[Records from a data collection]
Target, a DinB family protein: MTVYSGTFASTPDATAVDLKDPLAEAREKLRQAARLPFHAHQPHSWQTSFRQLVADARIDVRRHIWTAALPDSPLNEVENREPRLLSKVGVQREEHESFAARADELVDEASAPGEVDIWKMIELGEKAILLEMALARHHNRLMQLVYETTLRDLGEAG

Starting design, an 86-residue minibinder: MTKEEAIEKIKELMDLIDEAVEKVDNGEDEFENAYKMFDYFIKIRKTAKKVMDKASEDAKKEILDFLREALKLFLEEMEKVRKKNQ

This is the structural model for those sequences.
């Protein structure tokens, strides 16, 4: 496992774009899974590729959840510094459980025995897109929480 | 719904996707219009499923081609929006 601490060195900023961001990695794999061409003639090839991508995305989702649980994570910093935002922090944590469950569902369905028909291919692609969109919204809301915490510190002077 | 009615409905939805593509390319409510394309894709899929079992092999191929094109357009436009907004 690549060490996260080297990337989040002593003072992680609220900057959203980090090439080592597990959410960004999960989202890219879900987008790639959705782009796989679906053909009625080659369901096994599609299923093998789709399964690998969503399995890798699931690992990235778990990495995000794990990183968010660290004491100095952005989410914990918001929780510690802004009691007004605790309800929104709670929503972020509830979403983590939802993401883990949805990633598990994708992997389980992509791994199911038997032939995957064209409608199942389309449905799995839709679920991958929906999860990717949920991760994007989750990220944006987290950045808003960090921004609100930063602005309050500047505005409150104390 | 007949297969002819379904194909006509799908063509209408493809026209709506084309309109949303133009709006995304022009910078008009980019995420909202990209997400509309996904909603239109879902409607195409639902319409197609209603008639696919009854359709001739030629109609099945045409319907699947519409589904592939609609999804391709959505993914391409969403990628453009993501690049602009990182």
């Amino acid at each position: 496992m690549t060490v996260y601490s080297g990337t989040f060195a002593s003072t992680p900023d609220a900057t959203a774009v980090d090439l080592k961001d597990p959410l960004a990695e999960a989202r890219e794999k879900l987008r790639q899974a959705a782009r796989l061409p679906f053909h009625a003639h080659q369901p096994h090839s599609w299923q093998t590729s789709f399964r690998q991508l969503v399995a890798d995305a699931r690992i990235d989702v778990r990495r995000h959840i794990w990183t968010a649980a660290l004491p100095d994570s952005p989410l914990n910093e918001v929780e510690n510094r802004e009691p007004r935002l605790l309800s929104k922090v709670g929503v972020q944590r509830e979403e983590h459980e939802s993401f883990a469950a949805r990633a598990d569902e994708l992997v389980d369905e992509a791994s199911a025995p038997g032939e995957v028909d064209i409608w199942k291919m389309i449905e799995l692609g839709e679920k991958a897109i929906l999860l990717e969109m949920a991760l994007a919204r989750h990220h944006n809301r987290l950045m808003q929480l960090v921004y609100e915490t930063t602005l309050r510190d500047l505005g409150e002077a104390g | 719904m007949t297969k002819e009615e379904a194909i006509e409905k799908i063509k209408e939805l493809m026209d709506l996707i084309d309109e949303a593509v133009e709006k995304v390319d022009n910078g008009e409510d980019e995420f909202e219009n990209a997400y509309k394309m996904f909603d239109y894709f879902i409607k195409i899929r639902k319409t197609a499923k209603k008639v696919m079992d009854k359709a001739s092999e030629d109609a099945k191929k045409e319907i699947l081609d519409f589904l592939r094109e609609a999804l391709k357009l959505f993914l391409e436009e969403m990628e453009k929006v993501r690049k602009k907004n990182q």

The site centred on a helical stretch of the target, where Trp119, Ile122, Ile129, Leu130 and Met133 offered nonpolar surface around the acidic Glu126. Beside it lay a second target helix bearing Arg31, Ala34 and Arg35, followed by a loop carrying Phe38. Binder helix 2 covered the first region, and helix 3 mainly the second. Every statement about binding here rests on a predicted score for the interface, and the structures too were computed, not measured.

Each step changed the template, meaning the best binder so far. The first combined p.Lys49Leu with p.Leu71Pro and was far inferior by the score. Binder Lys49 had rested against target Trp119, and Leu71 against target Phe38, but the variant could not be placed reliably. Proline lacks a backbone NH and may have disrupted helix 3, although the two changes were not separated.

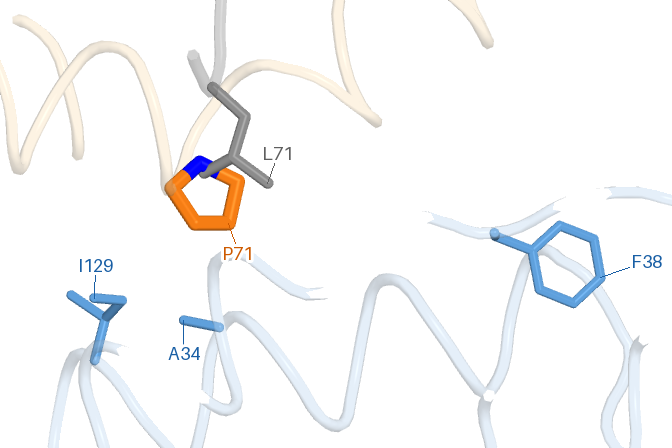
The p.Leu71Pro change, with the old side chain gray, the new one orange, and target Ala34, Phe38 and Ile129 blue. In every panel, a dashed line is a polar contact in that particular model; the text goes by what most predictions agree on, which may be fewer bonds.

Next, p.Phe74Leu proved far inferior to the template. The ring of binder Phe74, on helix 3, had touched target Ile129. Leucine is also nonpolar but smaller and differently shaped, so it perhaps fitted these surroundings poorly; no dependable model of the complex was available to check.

▸ What you need to do: Once the line containing "The site centred" is found, copy it and each line after it through the end of the entries above exactly; nothing else, and no pictures.

▸ Response to the task:
The site centred on a helical stretch of the target, where Trp119, Ile122, Ile129, Leu130 and Met133 offered nonpolar surface around the acidic Glu126. Beside it lay a second target helix bearing Arg31, Ala34 and Arg35, followed by a loop carrying Phe38. Binder helix 2 covered the first region, and helix 3 mainly the second. Every statement about binding here rests on a predicted score for the interface, and the structures too were computed, not measured.

Each step changed the template, meaning the best binder so far. The first combined p.Lys49Leu with p.Leu71Pro and was far inferior by the score. Binder Lys49 had rested against target Trp119, and Leu71 against target Phe38, but the variant could not be placed reliably. Proline lacks a backbone NH and may have disrupted helix 3, although the two changes were not separated.

The p.Leu71Pro change, with the old side chain gray, the new one orange, and target Ala34, Phe38 and Ile129 blue. In every panel, a dashed line is a polar contact in that particular model; the text goes by what most predictions agree on, which may be fewer bonds.

Next, p.Phe74Leu proved far inferior to the template. The ring of binder Phe74, on helix 3, had touched target Ile129. Leucine is also nonpolar but smaller and differently shaped, so it perhaps fitted these surroundings poorly; no dependable model of the complex was available to check.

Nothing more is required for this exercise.